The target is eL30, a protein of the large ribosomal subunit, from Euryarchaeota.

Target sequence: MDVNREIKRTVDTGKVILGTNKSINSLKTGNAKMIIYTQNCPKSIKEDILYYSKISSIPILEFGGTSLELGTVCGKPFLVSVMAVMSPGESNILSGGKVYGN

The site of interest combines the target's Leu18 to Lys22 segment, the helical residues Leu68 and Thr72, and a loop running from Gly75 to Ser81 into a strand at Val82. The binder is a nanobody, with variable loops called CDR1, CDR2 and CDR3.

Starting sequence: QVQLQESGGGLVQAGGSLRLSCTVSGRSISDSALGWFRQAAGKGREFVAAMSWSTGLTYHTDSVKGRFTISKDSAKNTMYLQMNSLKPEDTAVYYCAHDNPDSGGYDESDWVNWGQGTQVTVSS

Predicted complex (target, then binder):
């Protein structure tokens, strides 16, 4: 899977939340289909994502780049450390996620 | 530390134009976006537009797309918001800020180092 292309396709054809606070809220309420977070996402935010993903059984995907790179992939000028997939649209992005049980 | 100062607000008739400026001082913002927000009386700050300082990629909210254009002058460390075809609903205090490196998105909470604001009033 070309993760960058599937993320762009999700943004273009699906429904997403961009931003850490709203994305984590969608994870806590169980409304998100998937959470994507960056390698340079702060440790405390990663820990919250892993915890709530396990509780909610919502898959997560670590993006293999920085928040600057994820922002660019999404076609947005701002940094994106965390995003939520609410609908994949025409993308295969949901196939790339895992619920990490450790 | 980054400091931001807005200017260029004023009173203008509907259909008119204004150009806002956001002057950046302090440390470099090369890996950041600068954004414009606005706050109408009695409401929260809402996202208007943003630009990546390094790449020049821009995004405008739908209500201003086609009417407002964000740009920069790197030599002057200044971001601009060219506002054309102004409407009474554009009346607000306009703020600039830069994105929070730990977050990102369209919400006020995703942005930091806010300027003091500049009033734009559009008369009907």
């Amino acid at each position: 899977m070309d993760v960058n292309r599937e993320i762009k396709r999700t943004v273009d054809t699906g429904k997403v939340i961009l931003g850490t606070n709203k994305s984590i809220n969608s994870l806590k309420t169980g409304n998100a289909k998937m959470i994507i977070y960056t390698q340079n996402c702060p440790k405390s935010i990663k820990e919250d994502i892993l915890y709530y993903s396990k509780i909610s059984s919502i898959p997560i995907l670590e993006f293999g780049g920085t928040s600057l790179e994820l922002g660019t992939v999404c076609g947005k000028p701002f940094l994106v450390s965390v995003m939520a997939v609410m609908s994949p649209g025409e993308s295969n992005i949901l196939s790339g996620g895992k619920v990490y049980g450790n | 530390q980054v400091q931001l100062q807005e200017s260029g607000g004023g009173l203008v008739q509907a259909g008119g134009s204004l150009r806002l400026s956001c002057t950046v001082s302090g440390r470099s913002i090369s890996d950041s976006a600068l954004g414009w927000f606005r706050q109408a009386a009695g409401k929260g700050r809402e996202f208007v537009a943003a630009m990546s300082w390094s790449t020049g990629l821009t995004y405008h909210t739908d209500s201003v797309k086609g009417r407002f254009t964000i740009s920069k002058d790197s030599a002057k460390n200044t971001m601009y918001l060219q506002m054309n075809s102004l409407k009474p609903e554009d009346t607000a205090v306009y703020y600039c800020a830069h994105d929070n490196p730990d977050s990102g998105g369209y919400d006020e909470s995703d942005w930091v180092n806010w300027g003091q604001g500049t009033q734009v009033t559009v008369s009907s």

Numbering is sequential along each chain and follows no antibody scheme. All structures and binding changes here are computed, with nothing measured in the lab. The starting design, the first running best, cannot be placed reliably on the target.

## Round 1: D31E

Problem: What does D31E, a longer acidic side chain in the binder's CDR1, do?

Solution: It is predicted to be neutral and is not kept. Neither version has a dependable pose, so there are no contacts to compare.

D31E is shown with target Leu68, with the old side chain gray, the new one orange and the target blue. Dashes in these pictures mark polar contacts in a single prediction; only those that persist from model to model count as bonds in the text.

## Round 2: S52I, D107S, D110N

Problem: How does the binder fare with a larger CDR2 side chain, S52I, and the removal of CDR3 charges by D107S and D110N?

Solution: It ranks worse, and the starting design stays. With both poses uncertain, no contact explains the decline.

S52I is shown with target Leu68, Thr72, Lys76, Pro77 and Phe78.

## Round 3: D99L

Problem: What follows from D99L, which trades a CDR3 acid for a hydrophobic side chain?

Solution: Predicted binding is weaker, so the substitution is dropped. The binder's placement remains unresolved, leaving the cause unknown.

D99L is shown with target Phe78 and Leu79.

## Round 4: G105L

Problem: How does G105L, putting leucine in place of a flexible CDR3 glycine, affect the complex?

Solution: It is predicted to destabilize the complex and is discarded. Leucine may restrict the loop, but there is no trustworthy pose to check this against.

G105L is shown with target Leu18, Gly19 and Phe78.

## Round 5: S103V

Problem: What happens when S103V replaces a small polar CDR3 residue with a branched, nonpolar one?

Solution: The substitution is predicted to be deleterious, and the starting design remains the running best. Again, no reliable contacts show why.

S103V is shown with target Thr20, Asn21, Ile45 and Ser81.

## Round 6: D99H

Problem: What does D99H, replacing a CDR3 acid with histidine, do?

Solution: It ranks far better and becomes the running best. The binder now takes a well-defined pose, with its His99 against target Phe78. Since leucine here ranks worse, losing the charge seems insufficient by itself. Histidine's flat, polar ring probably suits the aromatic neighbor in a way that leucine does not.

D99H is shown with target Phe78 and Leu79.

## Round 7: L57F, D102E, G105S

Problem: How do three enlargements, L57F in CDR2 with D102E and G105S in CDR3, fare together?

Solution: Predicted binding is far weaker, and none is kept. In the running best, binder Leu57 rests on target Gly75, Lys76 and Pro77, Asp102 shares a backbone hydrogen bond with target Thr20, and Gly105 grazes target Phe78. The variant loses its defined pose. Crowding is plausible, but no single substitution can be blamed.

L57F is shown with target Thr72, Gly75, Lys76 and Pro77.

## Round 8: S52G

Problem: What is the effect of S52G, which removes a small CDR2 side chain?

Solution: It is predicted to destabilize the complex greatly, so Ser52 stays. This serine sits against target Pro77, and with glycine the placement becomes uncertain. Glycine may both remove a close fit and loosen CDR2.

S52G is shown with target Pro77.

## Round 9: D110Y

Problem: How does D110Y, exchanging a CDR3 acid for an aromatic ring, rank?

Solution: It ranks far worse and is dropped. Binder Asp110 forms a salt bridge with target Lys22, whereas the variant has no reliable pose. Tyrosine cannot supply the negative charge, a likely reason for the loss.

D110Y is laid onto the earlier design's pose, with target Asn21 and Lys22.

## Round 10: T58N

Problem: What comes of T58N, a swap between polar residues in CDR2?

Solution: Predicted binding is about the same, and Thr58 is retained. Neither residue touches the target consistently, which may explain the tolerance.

┄┄┄┄┄┄

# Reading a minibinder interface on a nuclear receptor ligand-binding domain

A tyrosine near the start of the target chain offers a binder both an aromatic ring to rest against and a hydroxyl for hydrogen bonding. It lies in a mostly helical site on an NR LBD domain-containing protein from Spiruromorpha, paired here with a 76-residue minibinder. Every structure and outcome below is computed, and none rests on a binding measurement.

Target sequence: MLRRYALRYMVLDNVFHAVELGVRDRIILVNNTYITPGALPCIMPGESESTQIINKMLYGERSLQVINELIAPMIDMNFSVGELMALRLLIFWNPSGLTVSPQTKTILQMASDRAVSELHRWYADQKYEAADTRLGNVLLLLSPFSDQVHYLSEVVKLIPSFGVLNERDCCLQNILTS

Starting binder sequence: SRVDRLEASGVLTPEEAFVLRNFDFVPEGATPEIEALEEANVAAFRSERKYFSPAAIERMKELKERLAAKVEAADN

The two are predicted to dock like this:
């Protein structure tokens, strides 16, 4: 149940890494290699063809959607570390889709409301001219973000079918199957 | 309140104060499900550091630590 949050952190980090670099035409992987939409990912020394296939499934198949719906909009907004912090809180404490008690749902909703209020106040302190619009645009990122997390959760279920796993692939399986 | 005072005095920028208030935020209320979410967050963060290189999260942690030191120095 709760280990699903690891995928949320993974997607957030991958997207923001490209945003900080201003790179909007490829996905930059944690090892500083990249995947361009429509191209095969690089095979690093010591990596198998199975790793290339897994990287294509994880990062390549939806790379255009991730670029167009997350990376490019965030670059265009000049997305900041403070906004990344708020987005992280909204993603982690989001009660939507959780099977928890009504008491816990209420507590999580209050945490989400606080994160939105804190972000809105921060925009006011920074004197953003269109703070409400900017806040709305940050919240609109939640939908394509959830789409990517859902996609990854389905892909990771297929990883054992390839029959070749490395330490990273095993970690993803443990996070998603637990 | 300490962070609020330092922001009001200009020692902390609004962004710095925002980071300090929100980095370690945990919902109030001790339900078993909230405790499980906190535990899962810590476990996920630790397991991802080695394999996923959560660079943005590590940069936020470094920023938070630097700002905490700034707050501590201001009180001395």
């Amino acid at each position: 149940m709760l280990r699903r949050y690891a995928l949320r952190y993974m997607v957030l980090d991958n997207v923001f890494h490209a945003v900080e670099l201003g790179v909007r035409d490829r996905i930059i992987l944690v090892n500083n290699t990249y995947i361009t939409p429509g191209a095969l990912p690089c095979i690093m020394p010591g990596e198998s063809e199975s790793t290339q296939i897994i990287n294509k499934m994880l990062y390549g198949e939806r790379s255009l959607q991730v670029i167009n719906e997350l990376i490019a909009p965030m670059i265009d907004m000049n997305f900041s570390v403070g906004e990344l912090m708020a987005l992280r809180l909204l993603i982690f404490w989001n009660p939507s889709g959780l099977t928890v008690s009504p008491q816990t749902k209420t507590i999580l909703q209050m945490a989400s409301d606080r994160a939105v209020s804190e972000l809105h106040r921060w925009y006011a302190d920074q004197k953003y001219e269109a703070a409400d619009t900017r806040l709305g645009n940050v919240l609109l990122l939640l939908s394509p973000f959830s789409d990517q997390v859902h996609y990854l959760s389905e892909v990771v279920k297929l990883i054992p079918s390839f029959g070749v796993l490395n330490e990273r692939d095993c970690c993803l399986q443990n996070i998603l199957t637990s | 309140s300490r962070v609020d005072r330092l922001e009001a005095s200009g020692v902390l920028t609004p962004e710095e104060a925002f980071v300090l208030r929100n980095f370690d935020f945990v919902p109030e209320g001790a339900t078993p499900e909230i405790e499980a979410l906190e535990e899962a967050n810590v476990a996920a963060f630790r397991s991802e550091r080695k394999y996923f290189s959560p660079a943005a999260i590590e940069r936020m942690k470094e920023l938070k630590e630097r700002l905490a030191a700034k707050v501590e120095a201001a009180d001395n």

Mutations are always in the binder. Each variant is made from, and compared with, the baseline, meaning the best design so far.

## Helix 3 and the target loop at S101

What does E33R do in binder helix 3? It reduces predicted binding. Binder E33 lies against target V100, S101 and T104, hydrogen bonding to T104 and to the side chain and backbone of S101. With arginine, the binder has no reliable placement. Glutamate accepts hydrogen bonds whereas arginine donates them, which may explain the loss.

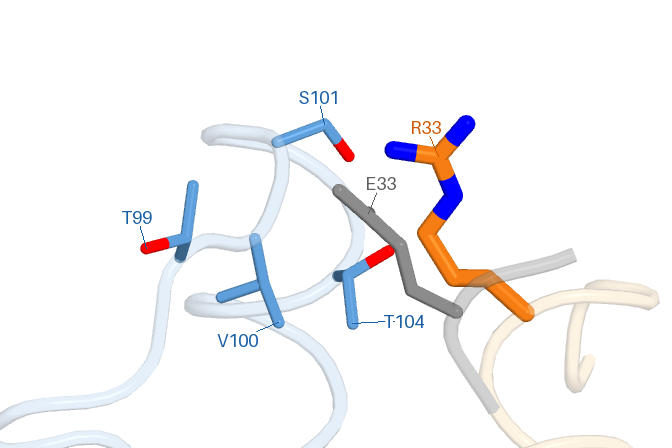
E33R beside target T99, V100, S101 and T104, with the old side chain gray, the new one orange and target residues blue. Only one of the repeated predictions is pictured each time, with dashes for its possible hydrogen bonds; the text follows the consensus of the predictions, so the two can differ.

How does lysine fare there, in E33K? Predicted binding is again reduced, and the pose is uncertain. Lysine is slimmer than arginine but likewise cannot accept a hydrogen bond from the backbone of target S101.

┄┄┄┄┄┄

ACTION ITEM
Taking the material above one line at a time, count the lines that include "blue" as a word or string, and give only that number.

OUTPUT FOR THIS EXERCISE
2